_Task item_
What is needed is the run of lines from the one with "## Round 9: HC Y32→S" through the close of the data, set down exactly.
--- START ---
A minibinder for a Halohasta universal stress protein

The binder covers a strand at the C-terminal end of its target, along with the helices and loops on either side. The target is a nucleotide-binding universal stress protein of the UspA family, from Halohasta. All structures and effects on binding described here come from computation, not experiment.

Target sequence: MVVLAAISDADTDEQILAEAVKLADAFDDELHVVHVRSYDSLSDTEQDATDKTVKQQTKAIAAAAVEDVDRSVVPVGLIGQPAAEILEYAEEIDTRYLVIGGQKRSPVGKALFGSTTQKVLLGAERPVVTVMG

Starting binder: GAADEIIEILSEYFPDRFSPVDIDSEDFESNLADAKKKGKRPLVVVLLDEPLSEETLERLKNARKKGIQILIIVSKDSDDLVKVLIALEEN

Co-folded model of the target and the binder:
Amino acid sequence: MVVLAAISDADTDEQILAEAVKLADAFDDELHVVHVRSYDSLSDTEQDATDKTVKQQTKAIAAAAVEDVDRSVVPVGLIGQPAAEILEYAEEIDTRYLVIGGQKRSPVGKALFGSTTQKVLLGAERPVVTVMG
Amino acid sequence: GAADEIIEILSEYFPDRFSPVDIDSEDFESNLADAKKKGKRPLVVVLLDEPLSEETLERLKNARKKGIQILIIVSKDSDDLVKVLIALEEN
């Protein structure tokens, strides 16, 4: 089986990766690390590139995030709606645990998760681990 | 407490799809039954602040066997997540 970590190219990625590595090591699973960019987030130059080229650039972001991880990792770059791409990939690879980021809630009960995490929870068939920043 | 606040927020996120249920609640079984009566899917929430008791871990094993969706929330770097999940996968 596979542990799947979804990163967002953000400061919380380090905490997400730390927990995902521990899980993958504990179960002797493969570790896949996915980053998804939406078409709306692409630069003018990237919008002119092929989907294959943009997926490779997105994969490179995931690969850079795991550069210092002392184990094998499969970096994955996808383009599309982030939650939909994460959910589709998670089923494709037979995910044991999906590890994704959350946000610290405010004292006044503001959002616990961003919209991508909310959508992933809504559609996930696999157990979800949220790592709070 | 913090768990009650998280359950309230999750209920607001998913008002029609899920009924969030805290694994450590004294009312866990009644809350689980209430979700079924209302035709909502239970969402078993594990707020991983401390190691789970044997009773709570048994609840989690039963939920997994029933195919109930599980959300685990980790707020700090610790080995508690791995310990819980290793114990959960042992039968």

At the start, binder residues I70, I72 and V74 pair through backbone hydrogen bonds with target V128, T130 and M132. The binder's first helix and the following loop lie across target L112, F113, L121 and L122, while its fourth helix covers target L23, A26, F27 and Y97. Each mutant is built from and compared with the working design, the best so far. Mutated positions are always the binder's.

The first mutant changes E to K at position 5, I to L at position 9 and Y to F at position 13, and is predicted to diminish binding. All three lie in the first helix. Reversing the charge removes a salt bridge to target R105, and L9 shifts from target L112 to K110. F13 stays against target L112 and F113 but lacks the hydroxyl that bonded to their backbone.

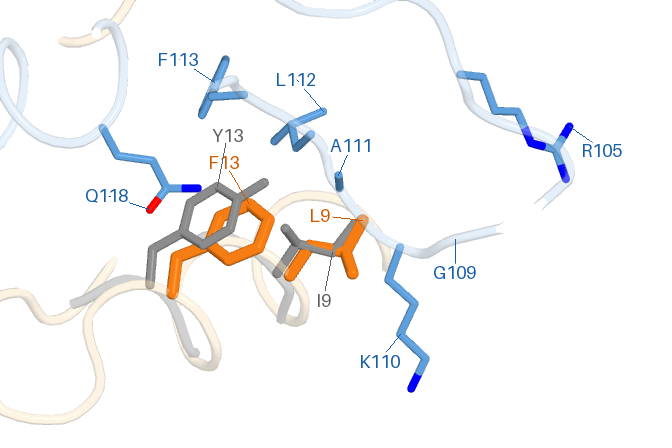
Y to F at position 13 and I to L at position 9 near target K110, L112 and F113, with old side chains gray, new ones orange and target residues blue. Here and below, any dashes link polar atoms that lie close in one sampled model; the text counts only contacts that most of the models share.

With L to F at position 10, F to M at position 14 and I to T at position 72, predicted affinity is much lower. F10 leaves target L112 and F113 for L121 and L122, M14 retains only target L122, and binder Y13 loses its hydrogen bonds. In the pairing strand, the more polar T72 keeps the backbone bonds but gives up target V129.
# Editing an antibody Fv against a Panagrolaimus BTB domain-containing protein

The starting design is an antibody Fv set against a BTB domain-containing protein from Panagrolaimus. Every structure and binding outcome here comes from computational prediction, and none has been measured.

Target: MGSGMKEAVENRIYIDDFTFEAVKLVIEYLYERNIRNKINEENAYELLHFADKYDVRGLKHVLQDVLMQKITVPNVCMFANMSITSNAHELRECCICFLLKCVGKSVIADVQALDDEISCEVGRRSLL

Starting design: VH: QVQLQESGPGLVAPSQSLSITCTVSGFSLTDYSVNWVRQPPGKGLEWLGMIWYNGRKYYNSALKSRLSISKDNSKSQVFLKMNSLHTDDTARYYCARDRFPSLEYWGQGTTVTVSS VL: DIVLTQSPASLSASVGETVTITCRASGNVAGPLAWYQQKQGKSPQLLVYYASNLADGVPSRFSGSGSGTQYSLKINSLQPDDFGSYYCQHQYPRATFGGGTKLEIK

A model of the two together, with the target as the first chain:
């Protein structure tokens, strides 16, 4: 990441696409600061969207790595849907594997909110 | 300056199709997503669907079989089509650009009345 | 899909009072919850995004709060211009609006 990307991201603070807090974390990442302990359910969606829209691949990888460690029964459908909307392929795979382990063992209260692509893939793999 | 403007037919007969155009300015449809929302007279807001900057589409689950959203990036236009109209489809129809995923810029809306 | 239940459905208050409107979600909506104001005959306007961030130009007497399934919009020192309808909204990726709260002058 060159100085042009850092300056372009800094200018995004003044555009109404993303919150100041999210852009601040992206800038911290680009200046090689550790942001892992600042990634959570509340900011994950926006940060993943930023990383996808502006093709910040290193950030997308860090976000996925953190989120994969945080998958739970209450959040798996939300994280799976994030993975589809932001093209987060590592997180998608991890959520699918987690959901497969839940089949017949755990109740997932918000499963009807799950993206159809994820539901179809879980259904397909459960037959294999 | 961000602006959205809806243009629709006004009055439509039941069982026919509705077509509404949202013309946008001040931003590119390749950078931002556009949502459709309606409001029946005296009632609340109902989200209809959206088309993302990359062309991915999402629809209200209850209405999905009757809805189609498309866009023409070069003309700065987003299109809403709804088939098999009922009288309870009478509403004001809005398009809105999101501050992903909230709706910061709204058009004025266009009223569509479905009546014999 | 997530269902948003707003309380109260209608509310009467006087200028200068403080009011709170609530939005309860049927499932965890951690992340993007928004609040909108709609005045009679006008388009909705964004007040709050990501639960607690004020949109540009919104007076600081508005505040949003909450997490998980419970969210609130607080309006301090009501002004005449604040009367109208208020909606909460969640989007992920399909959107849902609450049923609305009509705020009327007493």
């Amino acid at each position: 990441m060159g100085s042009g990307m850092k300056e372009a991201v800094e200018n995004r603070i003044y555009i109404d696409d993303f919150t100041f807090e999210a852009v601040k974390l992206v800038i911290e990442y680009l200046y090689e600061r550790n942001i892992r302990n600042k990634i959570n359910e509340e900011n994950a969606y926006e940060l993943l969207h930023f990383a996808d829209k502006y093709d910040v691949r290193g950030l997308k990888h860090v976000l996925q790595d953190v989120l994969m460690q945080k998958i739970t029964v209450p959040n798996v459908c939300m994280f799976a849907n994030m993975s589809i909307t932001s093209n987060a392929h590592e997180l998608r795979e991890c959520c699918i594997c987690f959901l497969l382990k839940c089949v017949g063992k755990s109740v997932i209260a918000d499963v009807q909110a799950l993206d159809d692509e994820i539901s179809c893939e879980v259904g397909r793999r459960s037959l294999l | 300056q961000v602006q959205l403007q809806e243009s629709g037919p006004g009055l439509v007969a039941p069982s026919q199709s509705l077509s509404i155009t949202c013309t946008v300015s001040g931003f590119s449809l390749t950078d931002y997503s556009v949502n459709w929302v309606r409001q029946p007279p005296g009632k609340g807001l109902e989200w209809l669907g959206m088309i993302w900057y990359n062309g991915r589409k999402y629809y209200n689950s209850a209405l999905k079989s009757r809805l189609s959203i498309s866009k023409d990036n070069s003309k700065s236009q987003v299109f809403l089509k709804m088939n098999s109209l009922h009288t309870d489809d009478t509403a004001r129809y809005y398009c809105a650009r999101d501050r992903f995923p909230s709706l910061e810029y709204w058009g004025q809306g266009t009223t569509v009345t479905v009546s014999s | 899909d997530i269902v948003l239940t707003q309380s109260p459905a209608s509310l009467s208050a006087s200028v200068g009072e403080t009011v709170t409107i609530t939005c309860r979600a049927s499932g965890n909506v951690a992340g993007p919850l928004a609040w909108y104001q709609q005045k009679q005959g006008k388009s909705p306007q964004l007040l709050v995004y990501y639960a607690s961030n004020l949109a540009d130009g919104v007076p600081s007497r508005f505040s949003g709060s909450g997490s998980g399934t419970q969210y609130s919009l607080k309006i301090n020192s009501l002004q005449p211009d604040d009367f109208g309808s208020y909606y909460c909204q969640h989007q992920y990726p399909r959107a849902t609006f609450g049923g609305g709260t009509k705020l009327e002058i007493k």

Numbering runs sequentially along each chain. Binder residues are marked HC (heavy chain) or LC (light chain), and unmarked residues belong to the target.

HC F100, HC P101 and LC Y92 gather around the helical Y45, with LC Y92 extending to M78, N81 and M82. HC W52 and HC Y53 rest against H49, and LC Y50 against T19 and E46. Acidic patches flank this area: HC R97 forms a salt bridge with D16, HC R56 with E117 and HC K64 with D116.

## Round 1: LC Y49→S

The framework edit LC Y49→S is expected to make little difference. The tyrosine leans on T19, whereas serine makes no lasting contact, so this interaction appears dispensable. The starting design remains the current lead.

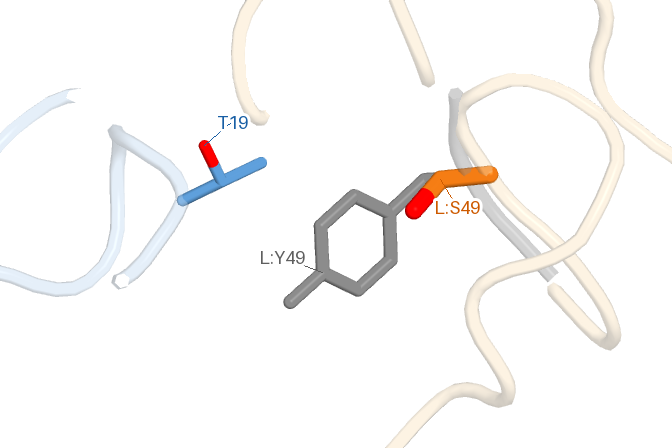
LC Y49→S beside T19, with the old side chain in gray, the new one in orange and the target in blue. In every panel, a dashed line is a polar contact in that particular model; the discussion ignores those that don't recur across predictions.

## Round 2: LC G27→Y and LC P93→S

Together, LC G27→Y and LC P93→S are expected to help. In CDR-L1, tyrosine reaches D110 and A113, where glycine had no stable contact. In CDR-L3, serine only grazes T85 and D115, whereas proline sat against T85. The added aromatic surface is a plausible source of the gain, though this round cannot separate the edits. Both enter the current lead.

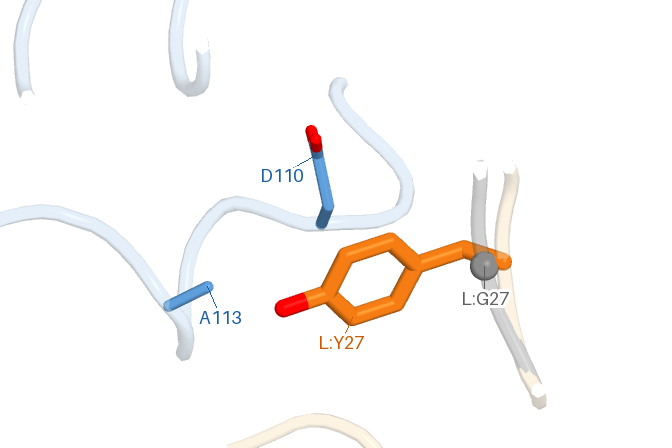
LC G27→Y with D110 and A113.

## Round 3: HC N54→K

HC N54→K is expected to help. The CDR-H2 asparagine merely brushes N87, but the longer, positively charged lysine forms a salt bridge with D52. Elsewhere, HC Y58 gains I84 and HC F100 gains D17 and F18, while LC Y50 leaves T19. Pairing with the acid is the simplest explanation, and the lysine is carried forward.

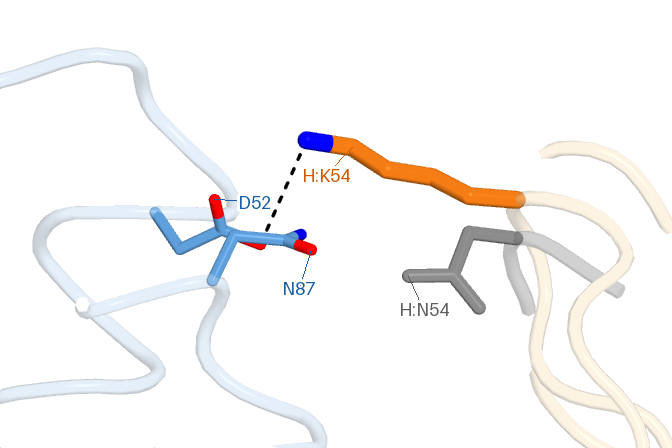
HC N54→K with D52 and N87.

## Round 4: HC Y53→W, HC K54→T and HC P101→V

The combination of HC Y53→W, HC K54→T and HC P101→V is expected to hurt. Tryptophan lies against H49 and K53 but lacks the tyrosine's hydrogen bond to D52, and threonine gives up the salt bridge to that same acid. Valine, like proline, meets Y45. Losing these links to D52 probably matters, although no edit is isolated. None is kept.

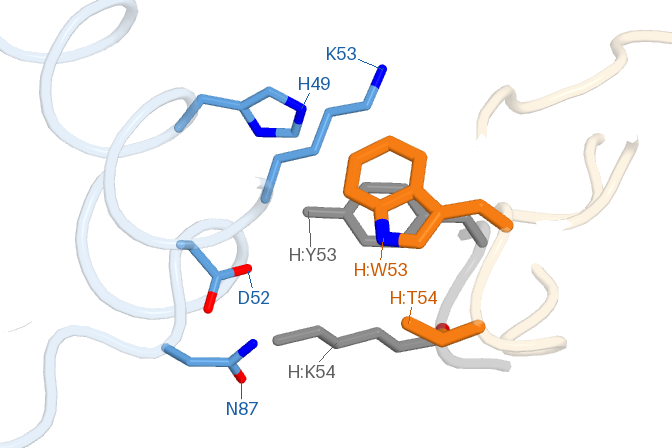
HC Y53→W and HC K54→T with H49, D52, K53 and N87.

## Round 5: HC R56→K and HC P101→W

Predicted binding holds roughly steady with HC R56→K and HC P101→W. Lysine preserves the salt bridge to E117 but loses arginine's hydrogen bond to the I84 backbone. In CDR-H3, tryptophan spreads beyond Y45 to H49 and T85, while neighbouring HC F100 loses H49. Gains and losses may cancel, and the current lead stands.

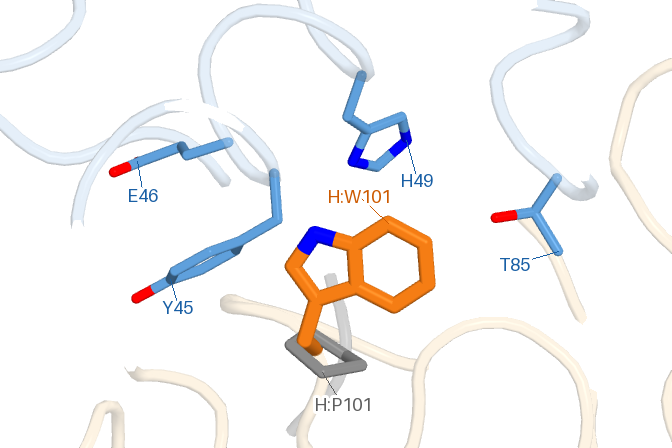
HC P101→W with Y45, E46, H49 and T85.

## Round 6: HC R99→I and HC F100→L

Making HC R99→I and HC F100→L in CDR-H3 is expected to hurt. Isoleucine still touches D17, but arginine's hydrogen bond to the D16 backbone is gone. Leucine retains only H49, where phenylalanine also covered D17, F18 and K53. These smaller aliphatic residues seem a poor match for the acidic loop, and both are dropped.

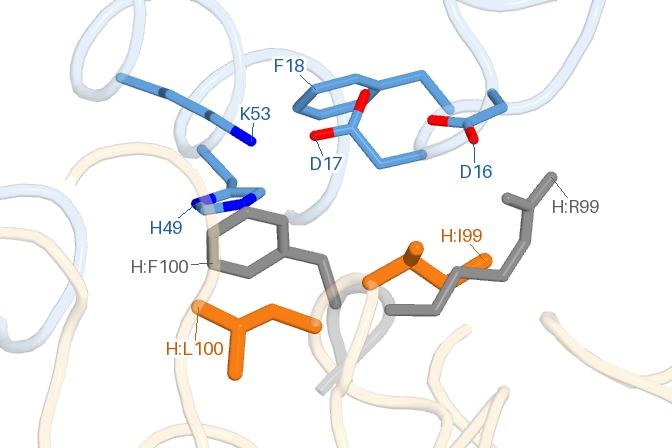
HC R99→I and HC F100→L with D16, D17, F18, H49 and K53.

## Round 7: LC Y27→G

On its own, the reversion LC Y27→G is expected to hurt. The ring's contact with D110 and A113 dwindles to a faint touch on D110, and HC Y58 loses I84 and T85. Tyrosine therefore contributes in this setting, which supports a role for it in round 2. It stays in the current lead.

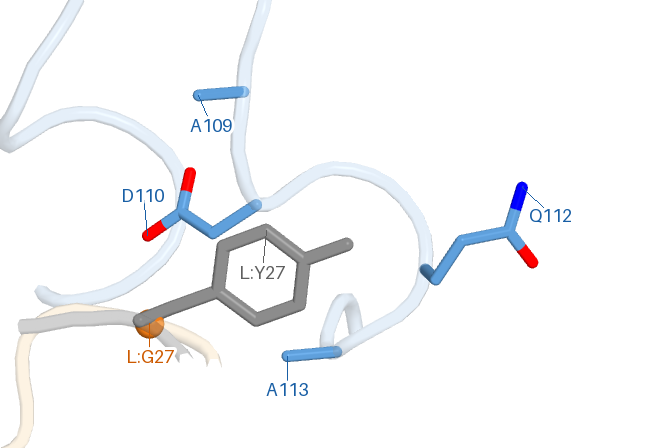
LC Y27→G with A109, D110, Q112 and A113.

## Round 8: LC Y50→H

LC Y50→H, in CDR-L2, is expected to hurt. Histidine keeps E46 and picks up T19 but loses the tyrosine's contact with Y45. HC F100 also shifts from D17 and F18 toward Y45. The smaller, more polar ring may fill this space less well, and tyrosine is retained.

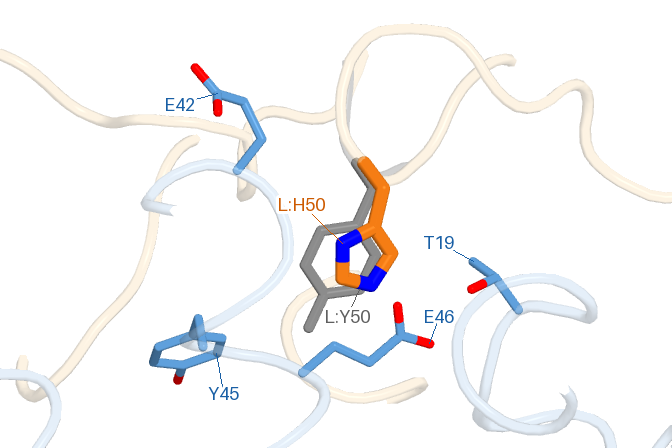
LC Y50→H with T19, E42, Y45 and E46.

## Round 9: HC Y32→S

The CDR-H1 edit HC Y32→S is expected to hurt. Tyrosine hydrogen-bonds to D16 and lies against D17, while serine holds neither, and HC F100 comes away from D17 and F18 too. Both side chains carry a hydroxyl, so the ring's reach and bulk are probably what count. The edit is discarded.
--- END ---
_Answer section_
## Round 9: HC Y32→S

The CDR-H1 edit HC Y32→S is expected to hurt. Tyrosine hydrogen-bonds to D16 and lies against D17, while serine holds neither, and HC F100 comes away from D17 and F18 too. Both side chains carry a hydroxyl, so the ring's reach and bulk are probably what count. The edit is discarded.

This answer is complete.